Nevertheless, Trump’s mendacious allegations served to establish the righteousness of our hero’s quest. And the president preceded to raise the temperature on the conflict he’d created, announcing in a closed-door meeting that the 2 percent target was insufficient — fairness required all NATO members to spend 4 percent of their GDPs on defense (the United States currently spends just 3.57 percent of ours on our military).

Finally, in the summit’s closing hours, Trump brought matters to a climax.

In a morning meeting on the security challenges facing Georgia and Ukraine — two economically insecure nations that have been invaded by Russia within the last decade — Trump announced that if America’s NATO partners did not all hit the 2 percent defense spending target by next January, the United States “would go it alone.” The moment sent “everyone into a tailspin,” one diplomat told the Washington Post.
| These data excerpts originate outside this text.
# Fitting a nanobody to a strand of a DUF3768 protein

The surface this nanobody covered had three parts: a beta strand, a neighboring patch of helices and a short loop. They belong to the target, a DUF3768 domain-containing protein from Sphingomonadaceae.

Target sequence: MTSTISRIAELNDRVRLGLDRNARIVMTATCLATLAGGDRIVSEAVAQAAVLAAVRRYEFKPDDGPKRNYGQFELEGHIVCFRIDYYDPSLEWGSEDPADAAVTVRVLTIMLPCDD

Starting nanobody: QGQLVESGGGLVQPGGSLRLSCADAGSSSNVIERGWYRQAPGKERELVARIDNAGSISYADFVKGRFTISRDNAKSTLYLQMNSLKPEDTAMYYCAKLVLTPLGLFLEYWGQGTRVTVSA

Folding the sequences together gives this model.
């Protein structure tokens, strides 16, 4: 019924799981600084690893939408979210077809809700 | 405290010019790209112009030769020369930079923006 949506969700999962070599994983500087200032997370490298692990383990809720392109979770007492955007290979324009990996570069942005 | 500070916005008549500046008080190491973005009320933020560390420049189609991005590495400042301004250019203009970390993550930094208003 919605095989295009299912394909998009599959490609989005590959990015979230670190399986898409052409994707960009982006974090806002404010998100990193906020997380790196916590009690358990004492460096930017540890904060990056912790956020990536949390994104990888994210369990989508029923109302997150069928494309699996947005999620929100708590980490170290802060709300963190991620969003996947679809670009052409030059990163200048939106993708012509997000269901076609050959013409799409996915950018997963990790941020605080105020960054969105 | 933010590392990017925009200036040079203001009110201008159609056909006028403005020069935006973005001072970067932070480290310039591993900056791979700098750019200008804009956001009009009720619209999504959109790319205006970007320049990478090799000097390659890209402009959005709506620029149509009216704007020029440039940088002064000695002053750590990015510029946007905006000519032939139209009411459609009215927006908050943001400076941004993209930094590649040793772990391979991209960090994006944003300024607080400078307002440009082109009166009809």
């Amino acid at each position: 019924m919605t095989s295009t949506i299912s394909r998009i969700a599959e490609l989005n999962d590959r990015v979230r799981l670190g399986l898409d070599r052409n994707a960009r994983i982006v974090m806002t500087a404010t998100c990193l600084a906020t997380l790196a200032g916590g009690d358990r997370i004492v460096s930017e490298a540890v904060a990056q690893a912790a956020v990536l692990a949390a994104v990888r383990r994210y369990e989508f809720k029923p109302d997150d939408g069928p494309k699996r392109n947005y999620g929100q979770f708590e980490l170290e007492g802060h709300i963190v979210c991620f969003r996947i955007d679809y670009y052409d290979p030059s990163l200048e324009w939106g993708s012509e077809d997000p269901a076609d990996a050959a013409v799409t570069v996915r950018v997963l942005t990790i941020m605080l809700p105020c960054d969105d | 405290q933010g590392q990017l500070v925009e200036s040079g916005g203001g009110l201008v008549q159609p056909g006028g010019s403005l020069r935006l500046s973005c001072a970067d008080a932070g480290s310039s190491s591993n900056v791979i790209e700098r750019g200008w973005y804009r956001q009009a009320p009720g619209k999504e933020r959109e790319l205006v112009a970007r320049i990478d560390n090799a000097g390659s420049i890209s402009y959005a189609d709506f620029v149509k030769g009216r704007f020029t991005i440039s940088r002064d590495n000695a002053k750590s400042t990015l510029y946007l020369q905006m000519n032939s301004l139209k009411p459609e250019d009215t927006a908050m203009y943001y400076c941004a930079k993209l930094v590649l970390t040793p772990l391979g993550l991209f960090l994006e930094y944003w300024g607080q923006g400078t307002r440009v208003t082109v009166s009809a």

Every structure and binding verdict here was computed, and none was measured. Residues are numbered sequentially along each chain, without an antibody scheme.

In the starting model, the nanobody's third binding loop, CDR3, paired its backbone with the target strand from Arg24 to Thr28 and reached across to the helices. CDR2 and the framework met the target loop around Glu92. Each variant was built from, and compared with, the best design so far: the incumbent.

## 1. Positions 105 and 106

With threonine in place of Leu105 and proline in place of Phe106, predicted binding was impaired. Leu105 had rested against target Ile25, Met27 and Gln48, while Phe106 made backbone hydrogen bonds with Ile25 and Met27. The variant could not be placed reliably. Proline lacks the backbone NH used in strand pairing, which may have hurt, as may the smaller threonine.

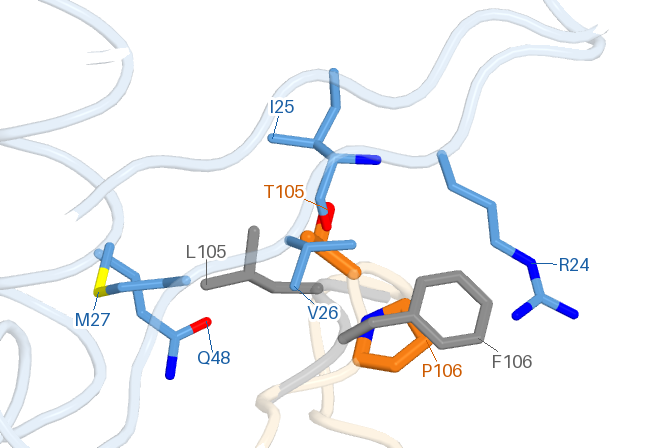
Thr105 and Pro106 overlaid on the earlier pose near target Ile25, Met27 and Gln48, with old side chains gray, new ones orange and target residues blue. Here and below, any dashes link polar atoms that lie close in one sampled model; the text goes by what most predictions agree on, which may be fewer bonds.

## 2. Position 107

Had the U.S. president just threatened to withdraw from NATO if every European democracy did not succeed in passing drastic budgetary changes by the end of the year? Could Georgia and Ukraine still rely on American military might to keep them safe from Russian imperialism? Could this be the beginning of the end of NATO, as we’ve known it???

Cut to break.

The meeting disbanded and an “emergency budget” session ensued. Then, the American president emerged from those last-minute negotiations, stood before a crowd of flashing cameras and anxious reporters, and announced that all had been set right.

“I told people that I’d be very unhappy if they did not up their commitments very substantially,” Trump said. “They are going to up it at levels never thought of before.”

The president went on to clarify that America’s NATO allies had not merely reaffirmed their commitment to reaching the 2 percent target by 2024, but that said target “will be going up quite a bit higher than that.”

Trump said he took “total credit” for this unprecedented diplomatic breakthrough. He then reassured a worried world, “I believe in NATO” — suggesting that all of his criticism of the alliance was really a form of tough love: “I think NATO is much stronger now than it was two days ago,” he declared.

Asked if he would pull an about-face on his plane flight out of Brussels, and tweet some disavowal of the joint statement he had signed — as he had done following last month’s G7 meeting — Trump replied that he actually never did things like that because “I am a very stable genius.”

Shortly after Trump’s remarks, French president Emmanuel Macron informed reporters that the NATO allies had not agreed to raise their previously established targets on defense spending. “There is a communique that was published yesterday. It’s very detailed,” Macron told the Associated Press. “It confirms the goal of 2 per cent by 2024. That’s all.”

Alas, Macron’s remarks did not make the final cut.